En pocas palabras, el Growth trata de resolver incógnitas. Requiere de una mentalidad característica para identificar y probar constantemente oportunidades de crecimiento, así como de hacerse responsable y tener la confianza suficiente para impulsar el crecimiento en un contexto particular. En definitiva, una mentalidad Growth es una forma de trabajar y lidiar con problemas donde se buscan soluciones alternativas, se da prioridad a la progresión sobre la perfección y se utilizan datos para tomar decisiones.

Esta mentalidad de crecimiento puede y debe tener lugar a nivel individual, de equipo y organizacional.

Operación y organización alrededor del producto digital

Habitualmente, las ventas en negocios tradicionales se realizaban a través de grandes equipos de representantes de ventas, con el apoyo de un equipo de marketing. La realidad es que este tipo de estructura no está optimizada para alcanzar un crecimiento exponencial. Puede que las ventas estén en crecimiento, sin embargo, el crecimiento será siempre en relación a la cantidad de dinero invertido en marketing. El Growth, en cambio, es una serie de metodologías, técnicas y formatos de experimentación que tratan de conseguir que un producto digital sea mucho más rentable sin necesidad de aumentar la inversión en captación.
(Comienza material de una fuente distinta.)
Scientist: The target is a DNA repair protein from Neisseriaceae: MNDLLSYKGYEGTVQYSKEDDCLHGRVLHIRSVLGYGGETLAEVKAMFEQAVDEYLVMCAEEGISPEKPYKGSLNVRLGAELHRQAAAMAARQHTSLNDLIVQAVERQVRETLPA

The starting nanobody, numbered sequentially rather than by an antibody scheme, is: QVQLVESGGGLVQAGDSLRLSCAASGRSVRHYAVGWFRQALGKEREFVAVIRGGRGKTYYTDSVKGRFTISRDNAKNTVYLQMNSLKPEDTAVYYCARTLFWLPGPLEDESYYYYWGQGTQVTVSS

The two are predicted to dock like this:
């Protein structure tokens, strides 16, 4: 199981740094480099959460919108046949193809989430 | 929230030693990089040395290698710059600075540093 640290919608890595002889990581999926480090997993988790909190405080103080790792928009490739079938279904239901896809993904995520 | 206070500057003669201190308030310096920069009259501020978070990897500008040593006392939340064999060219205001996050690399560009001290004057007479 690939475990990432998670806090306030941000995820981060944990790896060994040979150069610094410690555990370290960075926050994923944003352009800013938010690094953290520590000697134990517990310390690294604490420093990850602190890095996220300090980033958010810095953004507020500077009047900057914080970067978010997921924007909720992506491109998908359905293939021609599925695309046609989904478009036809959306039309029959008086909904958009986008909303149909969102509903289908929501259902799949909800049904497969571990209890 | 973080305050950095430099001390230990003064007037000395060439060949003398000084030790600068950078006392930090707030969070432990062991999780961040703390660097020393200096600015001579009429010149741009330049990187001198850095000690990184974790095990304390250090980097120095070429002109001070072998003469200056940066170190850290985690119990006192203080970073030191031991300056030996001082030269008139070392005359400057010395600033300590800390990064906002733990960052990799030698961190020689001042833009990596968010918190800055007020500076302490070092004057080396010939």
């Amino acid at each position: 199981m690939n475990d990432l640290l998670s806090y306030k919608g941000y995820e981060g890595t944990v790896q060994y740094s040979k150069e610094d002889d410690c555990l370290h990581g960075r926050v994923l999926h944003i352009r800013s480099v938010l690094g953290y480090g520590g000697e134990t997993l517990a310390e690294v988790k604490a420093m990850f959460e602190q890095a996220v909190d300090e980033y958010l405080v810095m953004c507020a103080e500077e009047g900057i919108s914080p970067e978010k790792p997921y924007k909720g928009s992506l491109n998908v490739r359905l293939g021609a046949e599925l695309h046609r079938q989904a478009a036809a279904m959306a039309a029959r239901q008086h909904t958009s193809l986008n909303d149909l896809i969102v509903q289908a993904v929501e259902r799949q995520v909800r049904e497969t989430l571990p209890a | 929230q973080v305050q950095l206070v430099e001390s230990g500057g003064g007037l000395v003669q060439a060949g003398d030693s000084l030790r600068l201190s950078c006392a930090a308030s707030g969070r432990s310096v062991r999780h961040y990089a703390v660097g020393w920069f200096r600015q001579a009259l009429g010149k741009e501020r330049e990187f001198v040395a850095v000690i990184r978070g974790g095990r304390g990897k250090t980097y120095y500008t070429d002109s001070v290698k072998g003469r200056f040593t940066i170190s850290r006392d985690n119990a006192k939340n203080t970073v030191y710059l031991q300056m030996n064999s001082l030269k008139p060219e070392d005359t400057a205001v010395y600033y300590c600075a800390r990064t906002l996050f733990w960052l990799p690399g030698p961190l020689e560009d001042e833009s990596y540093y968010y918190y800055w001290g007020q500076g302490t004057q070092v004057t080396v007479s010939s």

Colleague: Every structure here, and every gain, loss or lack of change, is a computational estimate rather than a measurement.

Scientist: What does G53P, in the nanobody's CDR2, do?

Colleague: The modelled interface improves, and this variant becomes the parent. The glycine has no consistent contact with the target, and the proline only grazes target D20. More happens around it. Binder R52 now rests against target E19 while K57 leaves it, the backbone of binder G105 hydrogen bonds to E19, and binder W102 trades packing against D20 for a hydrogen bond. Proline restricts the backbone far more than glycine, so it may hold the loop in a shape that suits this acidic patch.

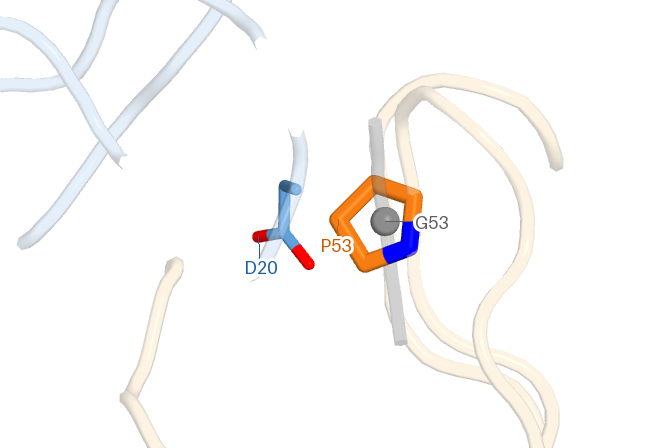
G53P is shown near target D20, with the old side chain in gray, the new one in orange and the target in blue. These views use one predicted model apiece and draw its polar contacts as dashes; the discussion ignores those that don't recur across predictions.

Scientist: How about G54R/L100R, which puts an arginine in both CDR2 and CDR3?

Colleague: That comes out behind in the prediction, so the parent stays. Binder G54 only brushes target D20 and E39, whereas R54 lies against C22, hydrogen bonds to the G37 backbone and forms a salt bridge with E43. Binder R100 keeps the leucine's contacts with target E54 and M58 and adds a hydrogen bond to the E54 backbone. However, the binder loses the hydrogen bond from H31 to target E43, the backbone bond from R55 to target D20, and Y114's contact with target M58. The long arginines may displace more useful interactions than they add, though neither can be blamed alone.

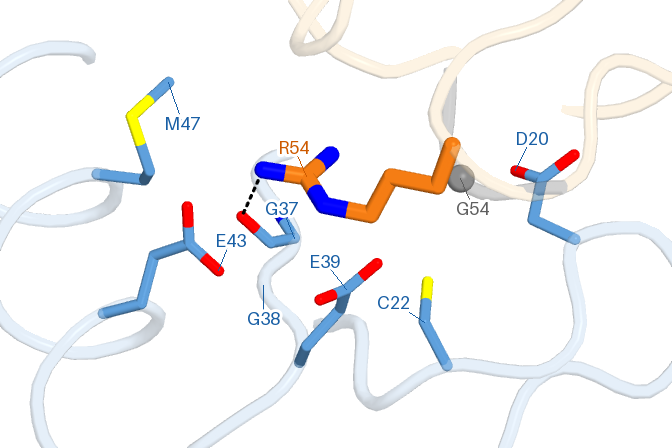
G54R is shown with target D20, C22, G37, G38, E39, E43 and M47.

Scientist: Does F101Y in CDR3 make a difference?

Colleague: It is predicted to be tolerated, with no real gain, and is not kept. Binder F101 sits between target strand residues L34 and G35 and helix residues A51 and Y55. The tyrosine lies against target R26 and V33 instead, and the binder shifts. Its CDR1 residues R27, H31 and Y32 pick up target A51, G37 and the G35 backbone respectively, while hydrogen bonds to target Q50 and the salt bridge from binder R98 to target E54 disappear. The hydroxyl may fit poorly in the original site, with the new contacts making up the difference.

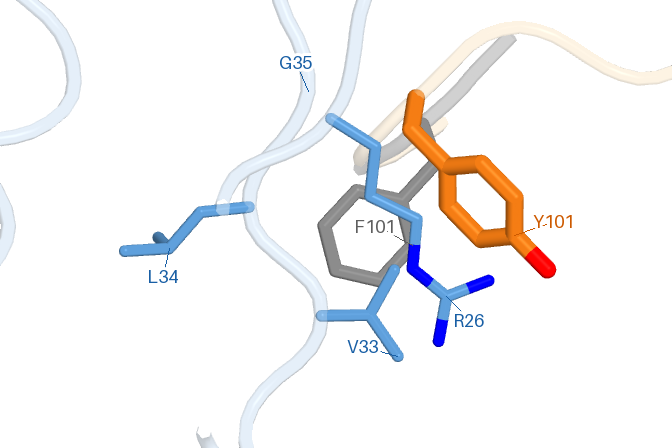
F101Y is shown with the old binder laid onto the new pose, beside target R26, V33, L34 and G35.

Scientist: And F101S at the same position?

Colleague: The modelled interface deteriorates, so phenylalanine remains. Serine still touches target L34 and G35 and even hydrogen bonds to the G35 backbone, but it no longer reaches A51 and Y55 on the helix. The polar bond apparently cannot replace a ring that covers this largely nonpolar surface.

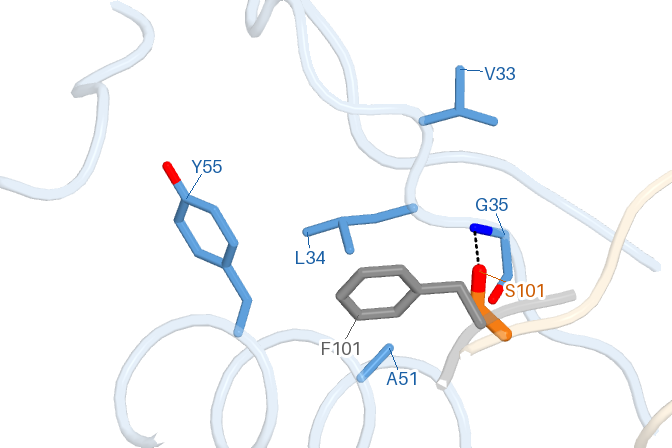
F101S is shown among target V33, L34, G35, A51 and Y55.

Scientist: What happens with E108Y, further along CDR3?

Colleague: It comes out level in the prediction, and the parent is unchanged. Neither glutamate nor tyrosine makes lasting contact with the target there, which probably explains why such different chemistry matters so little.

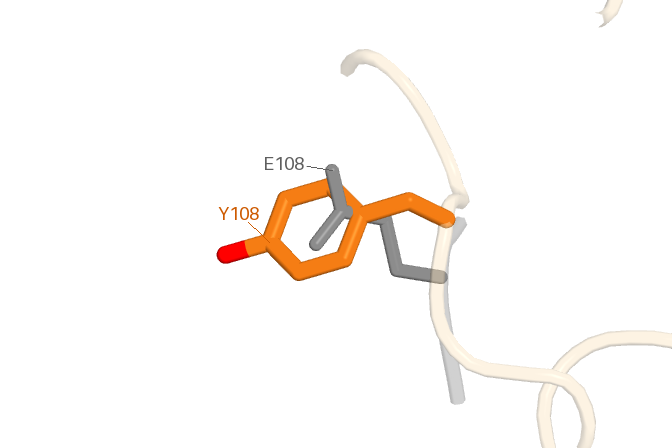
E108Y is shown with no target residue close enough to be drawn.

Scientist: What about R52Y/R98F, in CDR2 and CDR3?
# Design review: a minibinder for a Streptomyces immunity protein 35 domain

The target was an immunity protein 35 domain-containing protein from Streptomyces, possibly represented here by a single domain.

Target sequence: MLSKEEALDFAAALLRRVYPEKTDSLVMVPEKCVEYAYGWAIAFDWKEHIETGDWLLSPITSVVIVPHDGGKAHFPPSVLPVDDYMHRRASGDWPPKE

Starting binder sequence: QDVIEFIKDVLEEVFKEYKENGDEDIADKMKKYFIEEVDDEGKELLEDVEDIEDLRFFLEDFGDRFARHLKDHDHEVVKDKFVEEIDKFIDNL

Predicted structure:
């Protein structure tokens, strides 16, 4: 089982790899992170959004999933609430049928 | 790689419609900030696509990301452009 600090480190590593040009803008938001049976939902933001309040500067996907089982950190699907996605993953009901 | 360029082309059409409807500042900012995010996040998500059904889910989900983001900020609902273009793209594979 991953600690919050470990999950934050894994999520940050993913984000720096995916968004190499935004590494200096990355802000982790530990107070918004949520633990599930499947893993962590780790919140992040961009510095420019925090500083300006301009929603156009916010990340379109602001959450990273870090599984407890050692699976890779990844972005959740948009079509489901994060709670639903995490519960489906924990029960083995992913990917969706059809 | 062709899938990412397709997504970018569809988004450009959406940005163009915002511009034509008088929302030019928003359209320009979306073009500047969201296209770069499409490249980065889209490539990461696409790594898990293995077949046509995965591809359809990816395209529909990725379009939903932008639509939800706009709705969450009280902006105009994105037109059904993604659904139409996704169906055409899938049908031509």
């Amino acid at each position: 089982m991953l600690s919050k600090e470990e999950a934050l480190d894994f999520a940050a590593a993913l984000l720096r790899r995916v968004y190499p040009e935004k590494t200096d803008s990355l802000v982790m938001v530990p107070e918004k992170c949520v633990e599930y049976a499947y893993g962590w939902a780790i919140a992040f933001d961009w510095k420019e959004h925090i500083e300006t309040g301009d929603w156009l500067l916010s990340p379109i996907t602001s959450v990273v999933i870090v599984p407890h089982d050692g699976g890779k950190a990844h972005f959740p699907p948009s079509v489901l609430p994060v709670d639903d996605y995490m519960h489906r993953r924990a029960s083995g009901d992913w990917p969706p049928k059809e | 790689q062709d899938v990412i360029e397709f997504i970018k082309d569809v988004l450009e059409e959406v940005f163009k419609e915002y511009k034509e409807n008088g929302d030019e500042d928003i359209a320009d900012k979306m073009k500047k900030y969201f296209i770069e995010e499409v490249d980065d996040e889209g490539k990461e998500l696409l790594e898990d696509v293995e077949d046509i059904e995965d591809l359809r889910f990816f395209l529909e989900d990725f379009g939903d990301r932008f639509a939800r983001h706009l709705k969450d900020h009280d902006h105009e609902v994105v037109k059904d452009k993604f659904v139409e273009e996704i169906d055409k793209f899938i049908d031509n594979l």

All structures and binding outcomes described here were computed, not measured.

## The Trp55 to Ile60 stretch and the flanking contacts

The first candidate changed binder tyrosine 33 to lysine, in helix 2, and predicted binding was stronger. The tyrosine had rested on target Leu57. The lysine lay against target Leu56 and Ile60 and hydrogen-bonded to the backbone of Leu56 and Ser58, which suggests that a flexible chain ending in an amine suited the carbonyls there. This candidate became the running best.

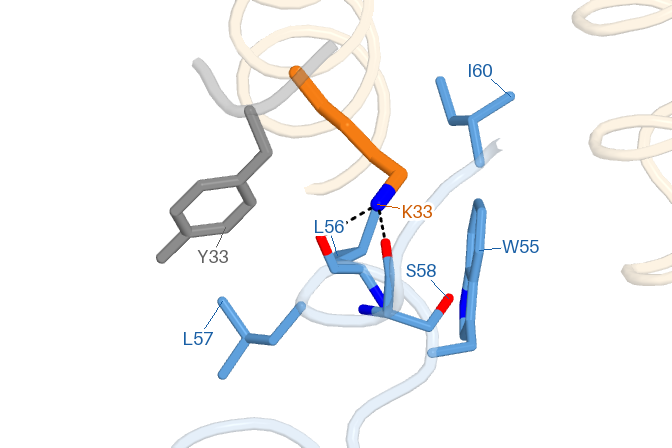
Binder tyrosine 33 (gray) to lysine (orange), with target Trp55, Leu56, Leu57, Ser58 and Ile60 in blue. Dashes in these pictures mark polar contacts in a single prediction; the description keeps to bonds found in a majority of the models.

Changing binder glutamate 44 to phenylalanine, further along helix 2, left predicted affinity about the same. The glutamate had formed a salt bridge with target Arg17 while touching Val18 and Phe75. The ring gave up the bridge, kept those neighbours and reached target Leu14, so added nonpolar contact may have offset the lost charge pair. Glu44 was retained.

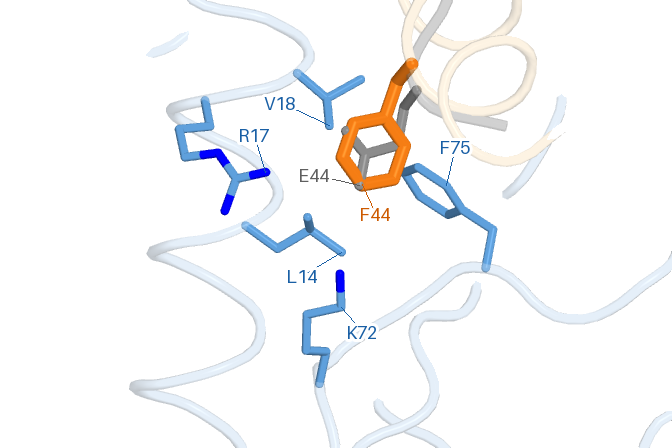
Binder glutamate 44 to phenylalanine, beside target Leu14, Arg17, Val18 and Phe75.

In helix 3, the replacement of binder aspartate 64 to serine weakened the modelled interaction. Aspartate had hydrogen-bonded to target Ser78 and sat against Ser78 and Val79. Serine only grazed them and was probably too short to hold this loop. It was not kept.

Para hacer Growth, por lo tanto, se necesita un equipo multidisciplinar con ciertas responsabilidades y habilidades, con unos objetivos claros y con los recursos suficientes para alcanzarlos. Como el Growth es un área de conocimiento donde las barreras entre la tecnología, la ciencia y la psicología son muy difusas, es necesario reemplazar las estructuras tradicionales con un equipo de expertos en distintas áreas del producto digital y con un único objetivo compartido: crecer de forma sostenible.

Una metodología, no un conjunto de “hacks” o trucos

A nivel práctico, el Growth Hacking se compone de varias técnicas, pero lo más importante es seguirlo como metodología o “estado mental” de tu compañía. La creatividad es el único límite aquí. Para inspirarte, solo hace falta una búsqueda rápida en tu navegador sobre “técnicas de Growth Hacking”. Eso sí, la realidad es que esos trucos no siempre funcionan para todo tipo de empresas y, en la mayor parte de los casos, su impacto dura poco. Un buen growth hacker puede inspirarse en estas tácticas, pero se centra en preparar y ejecutar una estrategia de crecimiento que irá evolucionando constantemente.

Una cultura empresarial que adopte las formas de trabajar del Growth será la cultura que sobrevivirá en los tumultos de la digitalización. En palabras de Luis Díaz del Dedo, CEO y fundador de Product Hackers, la agencia especializada en Growth que se ha incorporado a la comunidad de Talent Garden desde el campus de Madrid, “cualquier empresa de cualquier sector puede beneficiarse de la técnica de Growth Hacking y aplicarla en sus productos digitales, siempre que los tenga. El factor diferenciador es, bajo nuestro punto de vista, que exista una relación entre el usuario y el producto digital, donde el usuario pueda interactuar con el producto, sea cual sea la naturaleza de esa interacción, y donde exista también un nivel de compromiso en función del tipo de cliente, usuario, suscriptor, seguidor o visitante”.